Ihr 2018 ernannter Nachfolger Jerome Powell hat die Staatsfinanzierung durch die Zentralbank bereits salonfähig gemacht. Von den 27 Billionen Dollar US-Staatsschulden hält die Fed bereits 4,6 Billionen. Bis Anfang dieses Jahres lag der Höchststand nie über 2,5 Billionen. Powell hat auch klargemacht, daß die Zinsen niedrig bleiben werden, und daß die Geldentwertung auch über das Zwei-Prozent-Inflationsziel hinausschießen kann – zumindest „zeitweise“. Was nicht näher definiert wird, aber in Finanzfragen meist „bis in die Ewigkeit“ bedeutet.
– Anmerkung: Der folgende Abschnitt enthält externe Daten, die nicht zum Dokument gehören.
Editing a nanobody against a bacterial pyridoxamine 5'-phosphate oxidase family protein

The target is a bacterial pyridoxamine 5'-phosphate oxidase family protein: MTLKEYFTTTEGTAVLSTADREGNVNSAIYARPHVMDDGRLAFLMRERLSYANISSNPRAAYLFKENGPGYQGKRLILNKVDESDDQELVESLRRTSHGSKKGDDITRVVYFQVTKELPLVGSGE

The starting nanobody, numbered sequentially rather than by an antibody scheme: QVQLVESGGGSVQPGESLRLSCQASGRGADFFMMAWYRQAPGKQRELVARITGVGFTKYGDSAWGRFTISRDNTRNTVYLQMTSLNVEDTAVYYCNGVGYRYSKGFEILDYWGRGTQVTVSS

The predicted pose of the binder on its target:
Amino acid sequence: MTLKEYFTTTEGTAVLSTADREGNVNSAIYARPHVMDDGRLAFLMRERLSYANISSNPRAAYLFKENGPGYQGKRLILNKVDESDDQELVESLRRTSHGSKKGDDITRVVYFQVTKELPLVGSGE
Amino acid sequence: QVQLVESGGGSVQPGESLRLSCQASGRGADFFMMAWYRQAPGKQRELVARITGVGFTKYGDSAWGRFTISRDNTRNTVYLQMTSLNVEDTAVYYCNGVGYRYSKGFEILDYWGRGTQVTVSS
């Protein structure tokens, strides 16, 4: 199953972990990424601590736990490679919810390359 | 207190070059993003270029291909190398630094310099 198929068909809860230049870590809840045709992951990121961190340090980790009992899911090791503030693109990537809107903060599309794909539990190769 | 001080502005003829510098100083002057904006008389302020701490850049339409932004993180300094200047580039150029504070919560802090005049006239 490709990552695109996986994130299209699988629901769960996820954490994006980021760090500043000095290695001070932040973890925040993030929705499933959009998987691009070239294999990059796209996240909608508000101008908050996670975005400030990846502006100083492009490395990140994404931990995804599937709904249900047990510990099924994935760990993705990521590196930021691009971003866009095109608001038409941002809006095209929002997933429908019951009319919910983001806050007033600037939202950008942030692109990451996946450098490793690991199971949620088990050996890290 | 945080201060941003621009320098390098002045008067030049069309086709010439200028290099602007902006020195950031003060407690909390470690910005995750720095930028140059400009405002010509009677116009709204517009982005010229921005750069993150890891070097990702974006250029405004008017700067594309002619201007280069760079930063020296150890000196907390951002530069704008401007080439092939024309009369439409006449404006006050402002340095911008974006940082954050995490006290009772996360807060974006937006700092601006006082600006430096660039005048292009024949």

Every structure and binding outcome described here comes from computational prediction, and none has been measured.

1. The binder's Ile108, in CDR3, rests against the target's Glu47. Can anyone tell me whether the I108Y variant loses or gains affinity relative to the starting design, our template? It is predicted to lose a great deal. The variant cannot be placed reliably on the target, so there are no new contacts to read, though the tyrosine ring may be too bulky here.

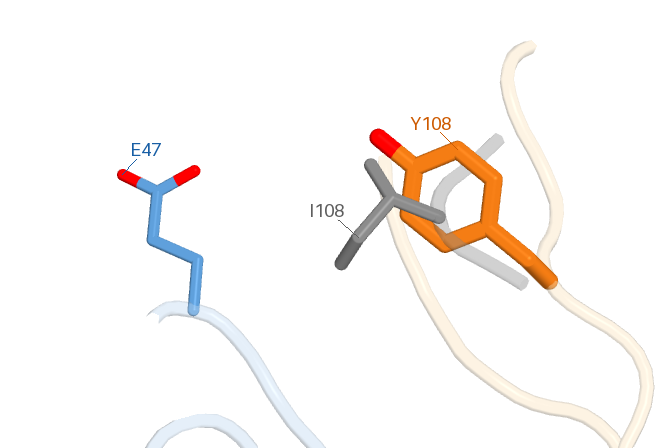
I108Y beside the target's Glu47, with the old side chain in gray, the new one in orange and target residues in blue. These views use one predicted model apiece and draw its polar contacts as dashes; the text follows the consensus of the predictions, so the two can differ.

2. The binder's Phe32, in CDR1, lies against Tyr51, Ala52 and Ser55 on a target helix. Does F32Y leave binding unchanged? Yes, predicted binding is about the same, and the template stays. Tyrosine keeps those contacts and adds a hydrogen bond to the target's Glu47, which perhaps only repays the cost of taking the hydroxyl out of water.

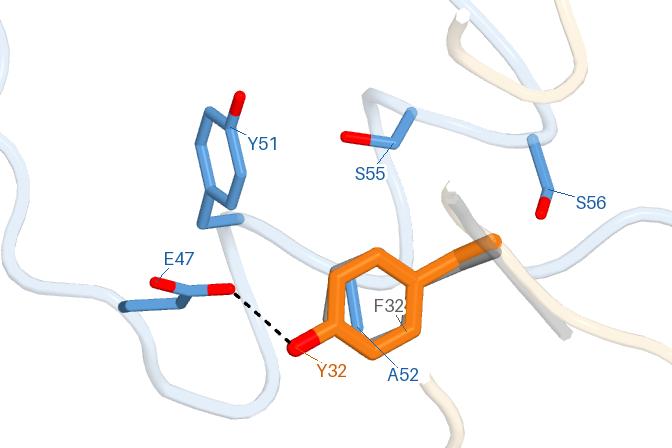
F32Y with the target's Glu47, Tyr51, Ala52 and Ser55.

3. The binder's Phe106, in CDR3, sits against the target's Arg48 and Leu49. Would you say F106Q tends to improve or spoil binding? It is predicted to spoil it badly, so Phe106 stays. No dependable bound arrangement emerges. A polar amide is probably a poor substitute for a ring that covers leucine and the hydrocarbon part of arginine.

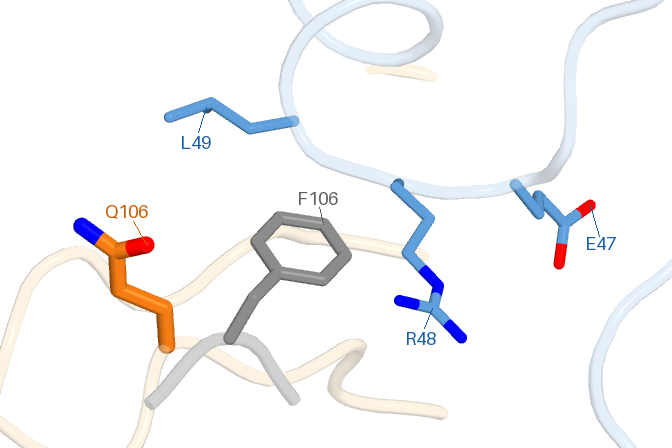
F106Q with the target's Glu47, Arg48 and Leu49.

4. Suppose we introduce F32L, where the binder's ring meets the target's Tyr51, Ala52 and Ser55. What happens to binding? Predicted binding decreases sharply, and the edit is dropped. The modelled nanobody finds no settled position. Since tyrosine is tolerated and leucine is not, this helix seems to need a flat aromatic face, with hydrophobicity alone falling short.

Yellen wird zudem Konjunkturprogramme auflegen. Nach der Corona-Krise bieten sich Infrastruktur oder Klima als Ausrede an. Als Berkeley-Professorin dürfte ihr auch das Erlassen von Studienkrediten am Herzen liegen. Die Staatsschuldenquote von 104 Prozent der Wirtschaftsleistung wird wohl noch weiter steigen. Die Fed wird weitere Staatsschulden durch Anleihenkäufe monetisieren. Die Zinsen bleiben niedrig, irgendwann steigt die Inflation, und das US-Schuldenproblem – noch stärker das der Bundesstaaten mit ihren Pensionsversprechungen – wird früher oder später durch Inflation „gelöst“.
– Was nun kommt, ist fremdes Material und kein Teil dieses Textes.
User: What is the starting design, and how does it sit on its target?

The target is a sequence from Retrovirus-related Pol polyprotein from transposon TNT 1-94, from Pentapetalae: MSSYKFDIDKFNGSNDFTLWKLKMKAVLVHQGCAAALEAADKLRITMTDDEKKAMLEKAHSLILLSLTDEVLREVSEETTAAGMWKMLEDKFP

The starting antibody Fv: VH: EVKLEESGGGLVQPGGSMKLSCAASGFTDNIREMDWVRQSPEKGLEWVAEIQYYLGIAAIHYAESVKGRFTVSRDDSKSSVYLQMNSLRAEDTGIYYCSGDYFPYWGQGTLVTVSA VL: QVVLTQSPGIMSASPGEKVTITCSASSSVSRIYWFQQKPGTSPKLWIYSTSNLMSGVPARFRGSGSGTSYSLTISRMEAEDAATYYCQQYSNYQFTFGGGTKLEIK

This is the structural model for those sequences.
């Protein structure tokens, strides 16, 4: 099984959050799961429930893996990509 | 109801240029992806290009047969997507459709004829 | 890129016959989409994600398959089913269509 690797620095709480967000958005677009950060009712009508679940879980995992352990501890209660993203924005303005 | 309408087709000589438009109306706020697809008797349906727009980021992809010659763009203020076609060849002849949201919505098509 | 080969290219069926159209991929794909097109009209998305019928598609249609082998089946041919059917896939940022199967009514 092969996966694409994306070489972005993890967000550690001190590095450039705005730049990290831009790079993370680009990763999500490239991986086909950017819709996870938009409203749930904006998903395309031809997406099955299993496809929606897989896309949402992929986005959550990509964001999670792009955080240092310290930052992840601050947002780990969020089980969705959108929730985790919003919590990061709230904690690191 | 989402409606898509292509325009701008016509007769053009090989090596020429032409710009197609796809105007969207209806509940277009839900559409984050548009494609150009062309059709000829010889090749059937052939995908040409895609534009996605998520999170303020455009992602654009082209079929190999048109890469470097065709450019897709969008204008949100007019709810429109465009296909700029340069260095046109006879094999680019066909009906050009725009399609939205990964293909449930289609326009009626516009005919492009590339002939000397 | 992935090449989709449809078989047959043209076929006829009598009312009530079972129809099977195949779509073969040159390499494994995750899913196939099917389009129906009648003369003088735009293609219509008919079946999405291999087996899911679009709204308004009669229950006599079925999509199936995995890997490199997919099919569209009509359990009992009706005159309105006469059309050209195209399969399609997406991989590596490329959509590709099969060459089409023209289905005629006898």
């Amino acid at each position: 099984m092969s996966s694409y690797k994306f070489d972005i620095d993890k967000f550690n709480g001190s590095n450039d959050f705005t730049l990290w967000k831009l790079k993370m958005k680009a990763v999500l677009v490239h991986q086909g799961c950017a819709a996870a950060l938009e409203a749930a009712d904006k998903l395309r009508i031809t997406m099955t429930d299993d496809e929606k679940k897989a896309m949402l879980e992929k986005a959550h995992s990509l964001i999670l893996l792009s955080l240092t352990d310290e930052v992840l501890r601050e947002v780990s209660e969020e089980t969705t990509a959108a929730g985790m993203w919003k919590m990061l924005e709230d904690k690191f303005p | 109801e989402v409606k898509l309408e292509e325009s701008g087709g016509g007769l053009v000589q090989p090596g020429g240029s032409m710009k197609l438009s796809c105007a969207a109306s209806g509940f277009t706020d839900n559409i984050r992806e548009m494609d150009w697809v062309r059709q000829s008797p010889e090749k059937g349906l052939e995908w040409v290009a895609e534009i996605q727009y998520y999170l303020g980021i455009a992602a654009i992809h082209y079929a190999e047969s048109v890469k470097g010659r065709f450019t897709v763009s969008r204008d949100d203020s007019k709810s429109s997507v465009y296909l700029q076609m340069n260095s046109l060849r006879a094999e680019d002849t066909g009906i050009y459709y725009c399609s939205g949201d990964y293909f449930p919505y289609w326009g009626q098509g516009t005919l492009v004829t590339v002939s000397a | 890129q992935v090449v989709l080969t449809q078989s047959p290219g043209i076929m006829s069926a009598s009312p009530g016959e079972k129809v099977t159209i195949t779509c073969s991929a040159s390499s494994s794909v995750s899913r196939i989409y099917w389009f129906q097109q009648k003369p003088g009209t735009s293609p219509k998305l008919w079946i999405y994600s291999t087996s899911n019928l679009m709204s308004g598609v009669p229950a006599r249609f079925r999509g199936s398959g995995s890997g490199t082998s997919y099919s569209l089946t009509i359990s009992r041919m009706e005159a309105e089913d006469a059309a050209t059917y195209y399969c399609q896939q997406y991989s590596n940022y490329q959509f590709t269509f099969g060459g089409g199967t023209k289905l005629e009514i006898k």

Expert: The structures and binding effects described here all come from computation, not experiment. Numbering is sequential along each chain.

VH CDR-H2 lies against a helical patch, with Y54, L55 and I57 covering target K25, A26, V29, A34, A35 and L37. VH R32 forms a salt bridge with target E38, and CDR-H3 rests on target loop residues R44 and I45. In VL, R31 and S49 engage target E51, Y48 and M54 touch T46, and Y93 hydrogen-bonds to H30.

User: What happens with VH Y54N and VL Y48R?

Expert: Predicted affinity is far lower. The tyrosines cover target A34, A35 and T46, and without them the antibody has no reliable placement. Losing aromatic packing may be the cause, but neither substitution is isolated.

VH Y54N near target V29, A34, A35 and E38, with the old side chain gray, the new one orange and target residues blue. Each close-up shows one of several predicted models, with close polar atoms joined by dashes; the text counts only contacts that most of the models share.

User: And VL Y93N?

Der Dollar ist von seinem Höchstkurs im März von 1,07 zum Euro auf etwa 1,20 gefallen, was manche als Ergebnis von Donald Trumps Politik sahen. Aber nach der Wahl fällt der Dollar weiter, während die Börse steigt. Unter Barack Obama fiel der Dollar 2009 sogar auf 1,51. Heute wie damals reflektiert der Wechselkurs die Weichwährungspolitik der US-Regierung. Derartige Trends dauern einige Jahre. Es wird also noch dauern, bis die Monetisiering der Euro-Schulden durch die EZB sich im Wechselkurs niederschlägt.
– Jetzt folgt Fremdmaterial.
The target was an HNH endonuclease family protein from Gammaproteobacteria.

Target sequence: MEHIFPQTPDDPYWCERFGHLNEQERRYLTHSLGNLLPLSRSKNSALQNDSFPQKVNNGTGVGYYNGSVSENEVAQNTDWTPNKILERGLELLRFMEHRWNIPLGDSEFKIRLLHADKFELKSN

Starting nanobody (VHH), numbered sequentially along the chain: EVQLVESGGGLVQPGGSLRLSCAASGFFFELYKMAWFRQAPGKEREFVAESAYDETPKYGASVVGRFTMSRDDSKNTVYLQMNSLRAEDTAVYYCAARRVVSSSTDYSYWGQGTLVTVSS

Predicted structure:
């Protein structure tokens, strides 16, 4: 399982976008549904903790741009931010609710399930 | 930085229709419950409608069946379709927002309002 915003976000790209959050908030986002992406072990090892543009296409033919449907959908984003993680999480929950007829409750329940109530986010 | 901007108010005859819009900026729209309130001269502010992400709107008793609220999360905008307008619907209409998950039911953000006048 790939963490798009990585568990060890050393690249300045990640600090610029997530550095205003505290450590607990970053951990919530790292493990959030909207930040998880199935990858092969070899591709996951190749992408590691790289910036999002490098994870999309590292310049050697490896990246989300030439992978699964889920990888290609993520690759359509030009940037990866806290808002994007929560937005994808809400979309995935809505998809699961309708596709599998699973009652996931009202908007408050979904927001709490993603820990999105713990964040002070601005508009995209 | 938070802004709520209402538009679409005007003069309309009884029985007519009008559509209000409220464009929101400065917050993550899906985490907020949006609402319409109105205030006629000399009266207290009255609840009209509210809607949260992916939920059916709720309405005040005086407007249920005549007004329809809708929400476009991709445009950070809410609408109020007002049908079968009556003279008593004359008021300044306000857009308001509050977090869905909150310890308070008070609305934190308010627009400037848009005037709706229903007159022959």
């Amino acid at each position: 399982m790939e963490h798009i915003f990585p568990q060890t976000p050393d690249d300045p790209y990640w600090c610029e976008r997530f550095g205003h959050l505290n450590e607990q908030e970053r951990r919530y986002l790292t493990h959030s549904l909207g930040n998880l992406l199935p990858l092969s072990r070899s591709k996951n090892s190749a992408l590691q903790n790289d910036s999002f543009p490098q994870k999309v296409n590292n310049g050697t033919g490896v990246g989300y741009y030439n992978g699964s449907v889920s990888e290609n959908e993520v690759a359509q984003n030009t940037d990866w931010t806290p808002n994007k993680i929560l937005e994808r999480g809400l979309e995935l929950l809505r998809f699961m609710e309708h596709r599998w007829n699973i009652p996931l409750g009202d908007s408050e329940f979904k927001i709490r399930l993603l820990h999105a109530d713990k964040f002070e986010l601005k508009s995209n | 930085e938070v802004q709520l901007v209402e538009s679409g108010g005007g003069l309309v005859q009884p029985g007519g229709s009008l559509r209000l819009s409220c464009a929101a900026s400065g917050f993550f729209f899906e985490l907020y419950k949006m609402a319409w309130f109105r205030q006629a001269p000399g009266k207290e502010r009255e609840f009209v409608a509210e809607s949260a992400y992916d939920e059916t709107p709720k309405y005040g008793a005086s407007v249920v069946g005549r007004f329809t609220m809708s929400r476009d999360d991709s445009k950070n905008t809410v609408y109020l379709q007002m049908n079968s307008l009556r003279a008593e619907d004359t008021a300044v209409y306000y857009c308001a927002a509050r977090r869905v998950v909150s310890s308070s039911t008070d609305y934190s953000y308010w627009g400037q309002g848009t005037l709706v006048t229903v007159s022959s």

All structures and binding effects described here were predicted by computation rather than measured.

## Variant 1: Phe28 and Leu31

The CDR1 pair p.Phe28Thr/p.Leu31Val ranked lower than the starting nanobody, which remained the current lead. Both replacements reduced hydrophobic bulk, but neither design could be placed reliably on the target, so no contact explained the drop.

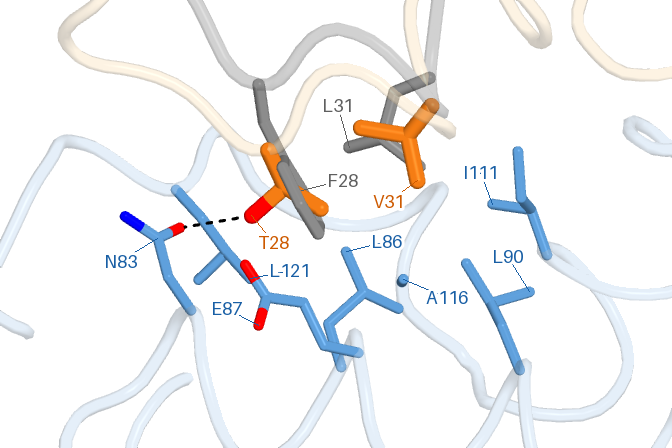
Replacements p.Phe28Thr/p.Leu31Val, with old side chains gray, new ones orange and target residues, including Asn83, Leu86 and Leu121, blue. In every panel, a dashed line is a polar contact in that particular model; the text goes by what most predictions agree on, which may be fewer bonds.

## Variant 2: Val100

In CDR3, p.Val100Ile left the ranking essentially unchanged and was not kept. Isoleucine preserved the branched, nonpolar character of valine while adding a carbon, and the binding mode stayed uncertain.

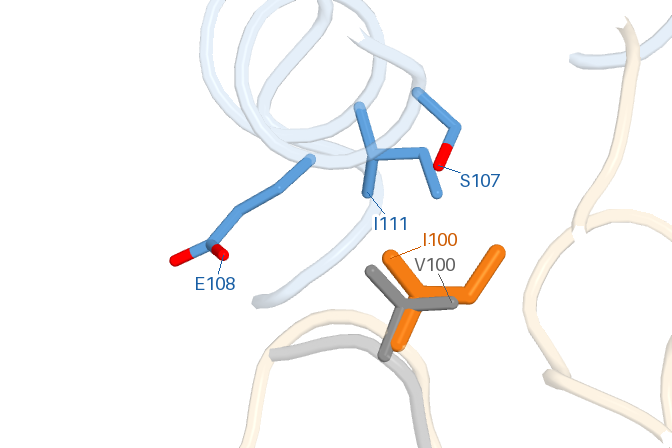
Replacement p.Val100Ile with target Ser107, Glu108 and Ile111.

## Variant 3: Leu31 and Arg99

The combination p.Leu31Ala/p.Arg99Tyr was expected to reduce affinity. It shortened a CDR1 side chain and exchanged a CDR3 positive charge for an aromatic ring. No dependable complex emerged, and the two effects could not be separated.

Mit Yellen und Powell sowie Christine Lagarde und Haruhiko Kuroda (Bank of Japan) stehen bewährte Praktiker von Anleihenkäufen an der finanzpolitischen Spitze der drei großen Währungsblöcke. Deshalb wird es keinen großen Währungscrash geben. Die Währungen werden mehr oder weniger gleichzeitig aufgeweicht und verlieren relativ zueinander gleichermaßen. Am wenigsten verlieren in einem solchen Währungskrieg die Besitzer von Real- und Produktivwerten. Deshalb steigt der Dow Jones, und der S&P-Index hat die 3.600 erreicht – sprich: Die 500 größten US-Unternehmen haben eine Marktkapitalisierung von über 32 Billionen Dollar.